In order to better understand living processes, biologists need tools that allow them to selectively detect and quantify the molecules that are involved in cellular mechanisms. In this respect, fluorescent probes are particularly useful tools because fluorescence is a very sensitive and inexpensive detection method that is easy to implement in a laboratory.

Researchers from our laboratory have shown that it is possible to design an original protein-based fluorescent probe to detect a short RNA sequence. For this, they have used a recognition domain present on a protein and that is capable of selectively binding the RNA sequence of interest. They were interested in the sequence UUAUUUAUU present in the non-coding region of some messenger RNAs. This 9-base sequence is too short to be detected by conventional RNA probes constructed from DNA. 

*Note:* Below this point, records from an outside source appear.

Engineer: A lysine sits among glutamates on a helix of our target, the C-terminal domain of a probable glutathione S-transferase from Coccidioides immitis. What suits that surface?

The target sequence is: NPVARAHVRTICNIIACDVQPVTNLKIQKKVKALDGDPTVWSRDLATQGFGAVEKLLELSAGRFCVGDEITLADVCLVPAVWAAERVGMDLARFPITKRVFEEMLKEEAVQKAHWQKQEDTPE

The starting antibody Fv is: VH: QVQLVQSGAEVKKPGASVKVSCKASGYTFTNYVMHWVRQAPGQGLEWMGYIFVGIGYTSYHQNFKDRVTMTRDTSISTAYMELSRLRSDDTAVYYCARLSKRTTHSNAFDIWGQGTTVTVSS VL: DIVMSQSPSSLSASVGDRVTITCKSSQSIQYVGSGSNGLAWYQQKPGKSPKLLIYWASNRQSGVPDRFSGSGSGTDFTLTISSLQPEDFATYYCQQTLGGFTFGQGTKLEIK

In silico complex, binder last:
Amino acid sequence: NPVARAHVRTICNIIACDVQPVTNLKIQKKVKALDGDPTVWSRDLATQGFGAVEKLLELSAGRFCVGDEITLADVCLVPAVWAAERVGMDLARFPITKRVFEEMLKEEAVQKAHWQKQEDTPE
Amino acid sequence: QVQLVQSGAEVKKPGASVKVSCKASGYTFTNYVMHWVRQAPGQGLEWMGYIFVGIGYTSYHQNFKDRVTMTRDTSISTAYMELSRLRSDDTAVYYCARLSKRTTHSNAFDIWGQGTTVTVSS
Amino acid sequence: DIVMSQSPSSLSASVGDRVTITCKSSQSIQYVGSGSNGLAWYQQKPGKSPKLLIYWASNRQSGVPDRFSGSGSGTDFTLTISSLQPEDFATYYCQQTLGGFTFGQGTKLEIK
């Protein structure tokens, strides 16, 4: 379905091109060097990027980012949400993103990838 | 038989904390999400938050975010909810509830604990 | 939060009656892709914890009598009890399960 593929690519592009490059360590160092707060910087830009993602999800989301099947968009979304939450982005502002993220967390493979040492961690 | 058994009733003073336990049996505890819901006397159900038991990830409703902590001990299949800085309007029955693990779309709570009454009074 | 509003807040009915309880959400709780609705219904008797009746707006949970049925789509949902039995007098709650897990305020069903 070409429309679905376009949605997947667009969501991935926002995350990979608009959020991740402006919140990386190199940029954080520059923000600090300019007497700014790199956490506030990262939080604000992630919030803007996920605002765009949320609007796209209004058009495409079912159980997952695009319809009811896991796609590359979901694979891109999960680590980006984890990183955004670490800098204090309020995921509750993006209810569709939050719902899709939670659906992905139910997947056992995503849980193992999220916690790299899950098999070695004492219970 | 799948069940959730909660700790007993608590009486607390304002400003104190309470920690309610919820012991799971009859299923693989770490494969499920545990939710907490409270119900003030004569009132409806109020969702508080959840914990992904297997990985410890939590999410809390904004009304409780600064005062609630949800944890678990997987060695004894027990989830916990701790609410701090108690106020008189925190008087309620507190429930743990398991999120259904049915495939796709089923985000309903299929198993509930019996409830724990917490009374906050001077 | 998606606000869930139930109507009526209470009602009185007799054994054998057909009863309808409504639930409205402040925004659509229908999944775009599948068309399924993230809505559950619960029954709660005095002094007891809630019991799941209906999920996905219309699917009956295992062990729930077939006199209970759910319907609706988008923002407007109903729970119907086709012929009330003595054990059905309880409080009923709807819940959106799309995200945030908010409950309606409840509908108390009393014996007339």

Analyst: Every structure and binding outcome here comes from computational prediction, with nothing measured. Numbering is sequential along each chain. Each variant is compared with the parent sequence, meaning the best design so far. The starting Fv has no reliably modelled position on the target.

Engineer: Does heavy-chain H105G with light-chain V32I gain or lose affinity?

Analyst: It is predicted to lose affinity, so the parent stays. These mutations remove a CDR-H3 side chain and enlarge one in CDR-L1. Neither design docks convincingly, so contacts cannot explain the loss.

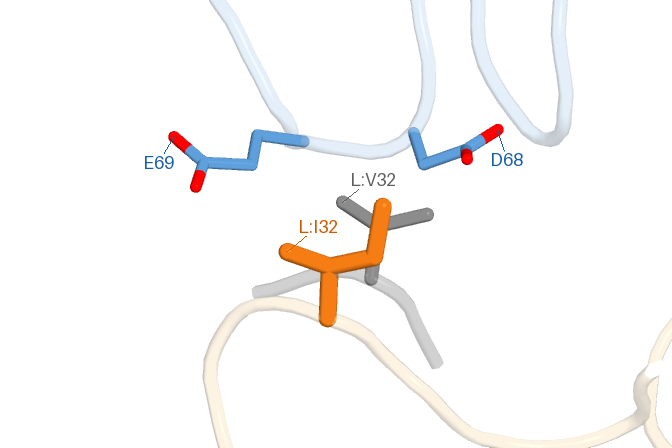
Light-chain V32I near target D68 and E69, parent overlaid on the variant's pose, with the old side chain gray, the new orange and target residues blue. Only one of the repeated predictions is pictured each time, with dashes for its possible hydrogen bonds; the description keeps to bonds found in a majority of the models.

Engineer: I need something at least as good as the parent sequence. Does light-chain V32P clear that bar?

To overcome this limitation, the researchers took a different approach. They have shown that it is possible to use the recognition domain of tristetraprolin (TTP protein; Figure) to design a fluorescent probe capable of selectively recognize the target RNA sequence. They have thus synthesized a polypeptide of 68 amino acids corresponding to the domain of the TTP protein that recognizes the UUAUUUAUU sequence. This synthesis carried out chemically allowed them to graft two fluorescent molecules on the polypeptide. The synthetic polypeptide adopts the same folding as the native TTP protein and it changes conformation when it binds to the target RNA sequence as does the native TTP protein. The distance between the two fluorescent molecules is then modulated, which leads to increase the fluorescence emission. In addition, the synthetic probe retains all the recognition properties of the native TTP protein for RNA (affinity, selectivity, binding and stall speeds), properties that are essential for the in vivo use of fluorescent probes for confocal microscopy on cells.